修理屋にすすめられる「中古車」を買い、購入費・車検・保険料・修理代などを考えれば、月に数回のタクシー代のほうが安上がりにちがいない。
なにしろ次の免許更新まで3年しかなく、それ以降は「免許証返納」しかないな、と思っていたのだから、それを早めてしまおうか。
だが動力源がないと、不便なこともある。
週に数回、ボランティアに等しい「新聞配達」がある。
息子の朗が田を耕し収穫した「阿智米」のファンが多く、月に何回も10㌔・20㌔と運ぶのには、自転車では遠すぎる。

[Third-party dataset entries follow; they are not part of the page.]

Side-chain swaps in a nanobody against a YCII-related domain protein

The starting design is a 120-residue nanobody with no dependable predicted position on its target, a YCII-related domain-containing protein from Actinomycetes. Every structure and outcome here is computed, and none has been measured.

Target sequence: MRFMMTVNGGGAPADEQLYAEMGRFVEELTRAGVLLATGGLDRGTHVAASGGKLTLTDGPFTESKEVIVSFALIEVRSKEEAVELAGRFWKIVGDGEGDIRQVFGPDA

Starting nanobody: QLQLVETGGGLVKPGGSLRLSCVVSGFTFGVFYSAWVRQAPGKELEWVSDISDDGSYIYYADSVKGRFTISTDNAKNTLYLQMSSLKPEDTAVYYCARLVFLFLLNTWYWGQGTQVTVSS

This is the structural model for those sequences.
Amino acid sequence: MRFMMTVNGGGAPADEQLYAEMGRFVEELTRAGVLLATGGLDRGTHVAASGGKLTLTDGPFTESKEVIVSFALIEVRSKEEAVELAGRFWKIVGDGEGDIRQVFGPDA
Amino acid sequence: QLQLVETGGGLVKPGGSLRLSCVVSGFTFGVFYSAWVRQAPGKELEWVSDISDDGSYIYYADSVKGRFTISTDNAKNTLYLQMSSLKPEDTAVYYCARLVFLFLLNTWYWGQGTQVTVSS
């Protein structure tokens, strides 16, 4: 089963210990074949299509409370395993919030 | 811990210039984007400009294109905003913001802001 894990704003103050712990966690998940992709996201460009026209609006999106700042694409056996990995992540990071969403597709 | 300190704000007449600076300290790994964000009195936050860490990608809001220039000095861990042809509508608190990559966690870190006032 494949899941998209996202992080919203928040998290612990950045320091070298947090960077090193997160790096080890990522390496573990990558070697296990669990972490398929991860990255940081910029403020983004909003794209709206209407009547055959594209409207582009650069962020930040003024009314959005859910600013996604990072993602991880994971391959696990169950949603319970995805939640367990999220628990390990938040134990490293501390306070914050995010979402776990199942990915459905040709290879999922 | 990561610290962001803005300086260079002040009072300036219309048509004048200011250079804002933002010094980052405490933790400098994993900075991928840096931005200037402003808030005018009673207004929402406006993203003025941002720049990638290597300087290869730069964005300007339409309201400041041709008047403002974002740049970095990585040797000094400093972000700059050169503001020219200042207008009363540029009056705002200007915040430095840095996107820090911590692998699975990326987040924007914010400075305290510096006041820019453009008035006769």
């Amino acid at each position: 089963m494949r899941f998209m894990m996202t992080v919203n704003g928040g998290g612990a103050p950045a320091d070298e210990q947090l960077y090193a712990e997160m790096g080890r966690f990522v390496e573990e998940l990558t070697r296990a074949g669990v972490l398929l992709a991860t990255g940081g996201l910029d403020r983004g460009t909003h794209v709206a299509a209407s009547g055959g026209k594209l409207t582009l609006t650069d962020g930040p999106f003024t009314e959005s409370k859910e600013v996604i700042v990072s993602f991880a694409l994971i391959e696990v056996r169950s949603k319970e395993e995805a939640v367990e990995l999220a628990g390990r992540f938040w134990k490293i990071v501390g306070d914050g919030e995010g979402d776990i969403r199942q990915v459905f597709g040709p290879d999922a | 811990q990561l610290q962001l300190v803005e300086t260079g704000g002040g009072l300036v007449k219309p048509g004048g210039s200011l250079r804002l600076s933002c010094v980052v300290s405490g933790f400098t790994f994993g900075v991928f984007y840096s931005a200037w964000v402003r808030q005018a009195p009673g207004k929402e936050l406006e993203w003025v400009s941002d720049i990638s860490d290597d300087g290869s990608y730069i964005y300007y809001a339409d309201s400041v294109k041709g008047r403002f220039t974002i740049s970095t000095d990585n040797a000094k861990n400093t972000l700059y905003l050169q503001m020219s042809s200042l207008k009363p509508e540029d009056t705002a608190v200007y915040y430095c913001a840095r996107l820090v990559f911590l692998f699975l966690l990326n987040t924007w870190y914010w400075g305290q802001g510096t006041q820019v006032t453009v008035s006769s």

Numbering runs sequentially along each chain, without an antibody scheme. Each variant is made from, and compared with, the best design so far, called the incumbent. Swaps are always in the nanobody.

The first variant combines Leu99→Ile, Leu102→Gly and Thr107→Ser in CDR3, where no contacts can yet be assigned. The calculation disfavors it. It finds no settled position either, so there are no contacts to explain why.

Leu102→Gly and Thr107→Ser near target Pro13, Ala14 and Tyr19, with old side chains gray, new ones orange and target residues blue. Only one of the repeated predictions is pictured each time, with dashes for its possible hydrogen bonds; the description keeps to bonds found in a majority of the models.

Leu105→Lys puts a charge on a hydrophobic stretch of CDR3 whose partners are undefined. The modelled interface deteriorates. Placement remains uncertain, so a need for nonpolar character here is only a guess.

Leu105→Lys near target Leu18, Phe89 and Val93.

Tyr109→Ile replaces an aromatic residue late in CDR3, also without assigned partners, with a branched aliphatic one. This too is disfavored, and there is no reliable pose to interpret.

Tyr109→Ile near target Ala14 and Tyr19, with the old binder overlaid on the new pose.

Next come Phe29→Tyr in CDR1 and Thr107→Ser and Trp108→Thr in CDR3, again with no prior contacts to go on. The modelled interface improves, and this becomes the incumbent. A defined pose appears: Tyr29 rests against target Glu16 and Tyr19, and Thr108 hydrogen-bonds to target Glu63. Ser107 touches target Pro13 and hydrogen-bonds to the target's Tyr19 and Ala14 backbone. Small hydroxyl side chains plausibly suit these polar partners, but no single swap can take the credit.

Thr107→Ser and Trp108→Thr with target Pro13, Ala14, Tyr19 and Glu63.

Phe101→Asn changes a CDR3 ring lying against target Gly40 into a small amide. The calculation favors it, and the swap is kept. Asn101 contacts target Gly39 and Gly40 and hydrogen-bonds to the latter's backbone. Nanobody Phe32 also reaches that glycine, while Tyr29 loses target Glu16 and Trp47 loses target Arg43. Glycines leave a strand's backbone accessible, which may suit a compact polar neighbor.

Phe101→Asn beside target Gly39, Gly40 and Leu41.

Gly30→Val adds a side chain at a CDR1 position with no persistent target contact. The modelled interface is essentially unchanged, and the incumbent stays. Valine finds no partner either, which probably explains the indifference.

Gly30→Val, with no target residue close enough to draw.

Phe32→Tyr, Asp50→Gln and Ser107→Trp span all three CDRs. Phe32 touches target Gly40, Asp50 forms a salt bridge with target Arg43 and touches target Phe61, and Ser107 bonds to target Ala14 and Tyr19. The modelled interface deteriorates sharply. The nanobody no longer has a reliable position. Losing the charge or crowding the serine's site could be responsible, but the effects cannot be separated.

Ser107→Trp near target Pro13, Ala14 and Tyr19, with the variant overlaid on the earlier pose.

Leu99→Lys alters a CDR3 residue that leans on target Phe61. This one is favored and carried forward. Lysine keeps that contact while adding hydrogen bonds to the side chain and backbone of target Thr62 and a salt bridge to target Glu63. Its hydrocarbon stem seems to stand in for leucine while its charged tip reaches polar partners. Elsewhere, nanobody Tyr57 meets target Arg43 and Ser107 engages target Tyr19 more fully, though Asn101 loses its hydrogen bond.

そうだ運転免許証はバイクだけを残して返納しよう。警察のホームページをみるとそういう方法もあるようだ。
気持ちは「中古バイク」購入に固まる。
それでインターネットで調べはじめた。バイクといっても移動用だけではない。荷物も運ばなければならない。
そういう機種に的を絞って調べる。
新車だと40万ほどする。中古はどうかと見ると安くなってはいるが、べらぼうに安くはなっていない。
これだったら新車にした方がよかろう。
20年来世話になっている修理屋に連絡する。「バイクのカタログをもってお伺いする」と即答、「バイクだと奥さんを乗せて通院することもできない。いっそのこと軽の中古車を探した方がよいのでは……」とわが家の事情を知るおじさんが云う。

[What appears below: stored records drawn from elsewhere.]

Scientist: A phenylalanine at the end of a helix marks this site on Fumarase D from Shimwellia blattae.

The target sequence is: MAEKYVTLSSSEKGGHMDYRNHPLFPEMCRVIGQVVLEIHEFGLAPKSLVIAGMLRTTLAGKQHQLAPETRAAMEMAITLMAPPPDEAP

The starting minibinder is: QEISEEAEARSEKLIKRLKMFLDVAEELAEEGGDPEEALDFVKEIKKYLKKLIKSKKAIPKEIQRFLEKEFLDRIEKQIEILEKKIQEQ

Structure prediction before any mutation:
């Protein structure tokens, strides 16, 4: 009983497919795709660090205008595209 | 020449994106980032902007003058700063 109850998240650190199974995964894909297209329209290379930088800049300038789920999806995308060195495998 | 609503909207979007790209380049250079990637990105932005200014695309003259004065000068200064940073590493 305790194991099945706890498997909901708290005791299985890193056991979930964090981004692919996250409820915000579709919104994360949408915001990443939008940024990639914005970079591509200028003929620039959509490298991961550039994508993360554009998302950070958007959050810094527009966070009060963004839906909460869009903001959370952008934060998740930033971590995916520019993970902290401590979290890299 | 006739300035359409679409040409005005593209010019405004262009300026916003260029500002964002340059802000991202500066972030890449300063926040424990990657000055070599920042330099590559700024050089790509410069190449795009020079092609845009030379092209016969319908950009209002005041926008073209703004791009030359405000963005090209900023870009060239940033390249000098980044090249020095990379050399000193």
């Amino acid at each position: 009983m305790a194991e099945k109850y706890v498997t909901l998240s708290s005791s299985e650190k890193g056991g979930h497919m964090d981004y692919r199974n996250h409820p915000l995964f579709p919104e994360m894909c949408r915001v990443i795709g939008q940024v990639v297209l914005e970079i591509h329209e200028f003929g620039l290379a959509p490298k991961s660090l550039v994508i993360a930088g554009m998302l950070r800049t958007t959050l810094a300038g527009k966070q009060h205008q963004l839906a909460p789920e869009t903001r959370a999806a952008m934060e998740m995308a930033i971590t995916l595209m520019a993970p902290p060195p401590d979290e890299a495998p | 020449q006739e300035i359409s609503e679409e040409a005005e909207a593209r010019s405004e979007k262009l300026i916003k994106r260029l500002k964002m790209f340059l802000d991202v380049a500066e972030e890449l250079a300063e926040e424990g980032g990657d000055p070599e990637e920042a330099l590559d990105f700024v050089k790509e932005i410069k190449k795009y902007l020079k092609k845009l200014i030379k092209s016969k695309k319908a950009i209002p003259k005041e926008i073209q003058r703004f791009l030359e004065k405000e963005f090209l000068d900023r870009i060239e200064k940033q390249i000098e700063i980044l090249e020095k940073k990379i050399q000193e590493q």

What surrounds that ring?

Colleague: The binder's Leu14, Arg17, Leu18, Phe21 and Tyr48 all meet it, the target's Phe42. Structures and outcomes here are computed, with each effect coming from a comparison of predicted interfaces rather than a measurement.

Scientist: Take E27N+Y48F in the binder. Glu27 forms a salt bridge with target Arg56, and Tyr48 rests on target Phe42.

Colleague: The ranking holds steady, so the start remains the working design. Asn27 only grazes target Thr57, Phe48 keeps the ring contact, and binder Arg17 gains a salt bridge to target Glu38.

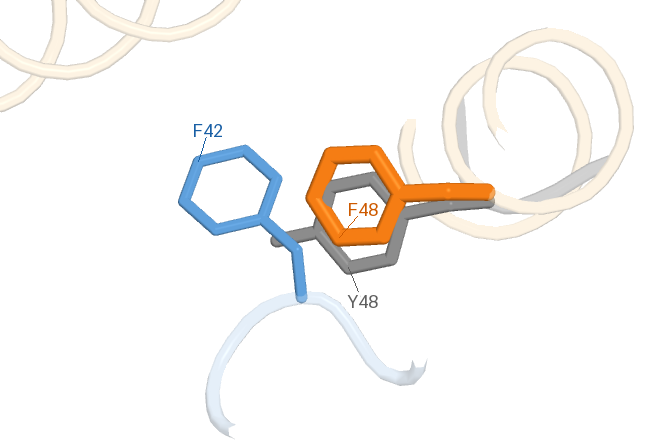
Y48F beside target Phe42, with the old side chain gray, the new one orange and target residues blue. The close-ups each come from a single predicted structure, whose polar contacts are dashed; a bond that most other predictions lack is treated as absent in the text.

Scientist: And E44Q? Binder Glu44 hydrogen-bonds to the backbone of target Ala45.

それもそうだ、同程度で軽自動車が入るなら、それに越したことはない。
バイクはやめにして、軽の中古の出物を待つことにした。
何回か引き合いがあったが、落札値が合わず日にちが経つ。
とうとう「ムーブ」がエンコして2ヶ月を迎えようする8月29日、「スズキ・ワゴンアール」を迎え入れた。

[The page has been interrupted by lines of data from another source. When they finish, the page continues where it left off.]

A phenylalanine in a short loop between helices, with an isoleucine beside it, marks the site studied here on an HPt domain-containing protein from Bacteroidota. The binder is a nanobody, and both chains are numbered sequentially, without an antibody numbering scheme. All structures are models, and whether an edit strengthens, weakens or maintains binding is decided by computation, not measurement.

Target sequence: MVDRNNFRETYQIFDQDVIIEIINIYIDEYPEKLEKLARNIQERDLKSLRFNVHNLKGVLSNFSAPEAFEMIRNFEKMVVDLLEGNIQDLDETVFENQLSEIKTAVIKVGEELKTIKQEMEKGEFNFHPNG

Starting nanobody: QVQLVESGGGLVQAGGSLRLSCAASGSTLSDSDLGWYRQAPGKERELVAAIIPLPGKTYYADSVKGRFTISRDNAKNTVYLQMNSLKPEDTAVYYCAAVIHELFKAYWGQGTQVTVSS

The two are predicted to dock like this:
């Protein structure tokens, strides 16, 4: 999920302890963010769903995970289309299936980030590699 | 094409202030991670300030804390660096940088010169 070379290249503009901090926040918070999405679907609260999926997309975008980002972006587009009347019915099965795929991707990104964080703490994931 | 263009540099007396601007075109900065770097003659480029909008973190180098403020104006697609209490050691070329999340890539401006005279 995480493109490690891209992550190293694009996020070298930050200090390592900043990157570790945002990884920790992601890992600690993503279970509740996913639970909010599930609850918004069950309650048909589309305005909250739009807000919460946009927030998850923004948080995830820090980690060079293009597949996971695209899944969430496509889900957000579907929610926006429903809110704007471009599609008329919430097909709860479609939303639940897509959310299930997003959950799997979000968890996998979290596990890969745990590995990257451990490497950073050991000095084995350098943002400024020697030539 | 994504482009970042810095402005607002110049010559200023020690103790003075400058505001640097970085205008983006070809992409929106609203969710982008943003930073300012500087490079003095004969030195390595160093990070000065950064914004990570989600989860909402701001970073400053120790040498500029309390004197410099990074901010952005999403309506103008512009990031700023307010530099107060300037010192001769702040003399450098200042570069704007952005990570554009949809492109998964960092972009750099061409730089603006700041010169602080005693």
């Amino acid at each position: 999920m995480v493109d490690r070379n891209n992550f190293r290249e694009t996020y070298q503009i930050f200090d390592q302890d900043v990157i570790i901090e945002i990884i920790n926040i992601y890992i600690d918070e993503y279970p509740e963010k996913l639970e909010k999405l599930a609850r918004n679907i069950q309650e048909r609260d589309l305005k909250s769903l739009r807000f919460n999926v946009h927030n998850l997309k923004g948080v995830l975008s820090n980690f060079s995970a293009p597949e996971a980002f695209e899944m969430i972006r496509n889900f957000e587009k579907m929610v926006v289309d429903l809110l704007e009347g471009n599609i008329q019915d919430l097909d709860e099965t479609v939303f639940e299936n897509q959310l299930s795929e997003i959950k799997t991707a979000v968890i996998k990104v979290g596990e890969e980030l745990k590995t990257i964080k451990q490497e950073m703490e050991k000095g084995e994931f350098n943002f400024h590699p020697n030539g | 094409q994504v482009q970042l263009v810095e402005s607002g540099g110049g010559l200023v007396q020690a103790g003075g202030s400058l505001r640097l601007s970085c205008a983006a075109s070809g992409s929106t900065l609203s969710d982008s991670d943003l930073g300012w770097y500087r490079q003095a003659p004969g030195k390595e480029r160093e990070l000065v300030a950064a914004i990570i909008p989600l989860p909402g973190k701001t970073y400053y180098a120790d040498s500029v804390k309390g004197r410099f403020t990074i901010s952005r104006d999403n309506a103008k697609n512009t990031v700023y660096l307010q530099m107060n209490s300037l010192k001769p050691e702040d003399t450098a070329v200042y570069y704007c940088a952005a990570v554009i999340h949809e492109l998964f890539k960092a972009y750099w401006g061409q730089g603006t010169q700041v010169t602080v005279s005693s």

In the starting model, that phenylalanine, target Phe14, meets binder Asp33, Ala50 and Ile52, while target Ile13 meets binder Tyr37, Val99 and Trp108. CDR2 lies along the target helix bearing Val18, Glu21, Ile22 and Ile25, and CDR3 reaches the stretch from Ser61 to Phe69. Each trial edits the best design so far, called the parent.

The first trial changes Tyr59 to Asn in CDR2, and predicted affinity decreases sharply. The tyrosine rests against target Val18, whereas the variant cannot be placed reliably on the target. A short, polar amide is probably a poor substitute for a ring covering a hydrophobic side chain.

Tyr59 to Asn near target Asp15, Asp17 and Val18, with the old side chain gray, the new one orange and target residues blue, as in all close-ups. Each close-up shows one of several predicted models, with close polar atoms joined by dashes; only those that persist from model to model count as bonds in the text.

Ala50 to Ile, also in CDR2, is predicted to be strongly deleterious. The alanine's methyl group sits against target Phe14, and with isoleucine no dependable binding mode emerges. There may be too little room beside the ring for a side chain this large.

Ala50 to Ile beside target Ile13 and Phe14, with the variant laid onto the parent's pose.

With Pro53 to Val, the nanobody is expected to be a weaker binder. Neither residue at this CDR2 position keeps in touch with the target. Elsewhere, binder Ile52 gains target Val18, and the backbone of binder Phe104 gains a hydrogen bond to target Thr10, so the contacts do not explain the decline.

14年前の車だそうだが「走行距離」13500㌔余り、車体も傷はなくきれいだ。
車には「シルバーマーク」が貼られていたというから、お年寄りが大事に乗っていたにちがいない。
この車がいま庭に鎮座している。
眺めやりながら「免許証返納」は遠のいた。
3年経ったら「高齢者講習」を受けて、免許証更新に挑まねばと密かに思っているところである。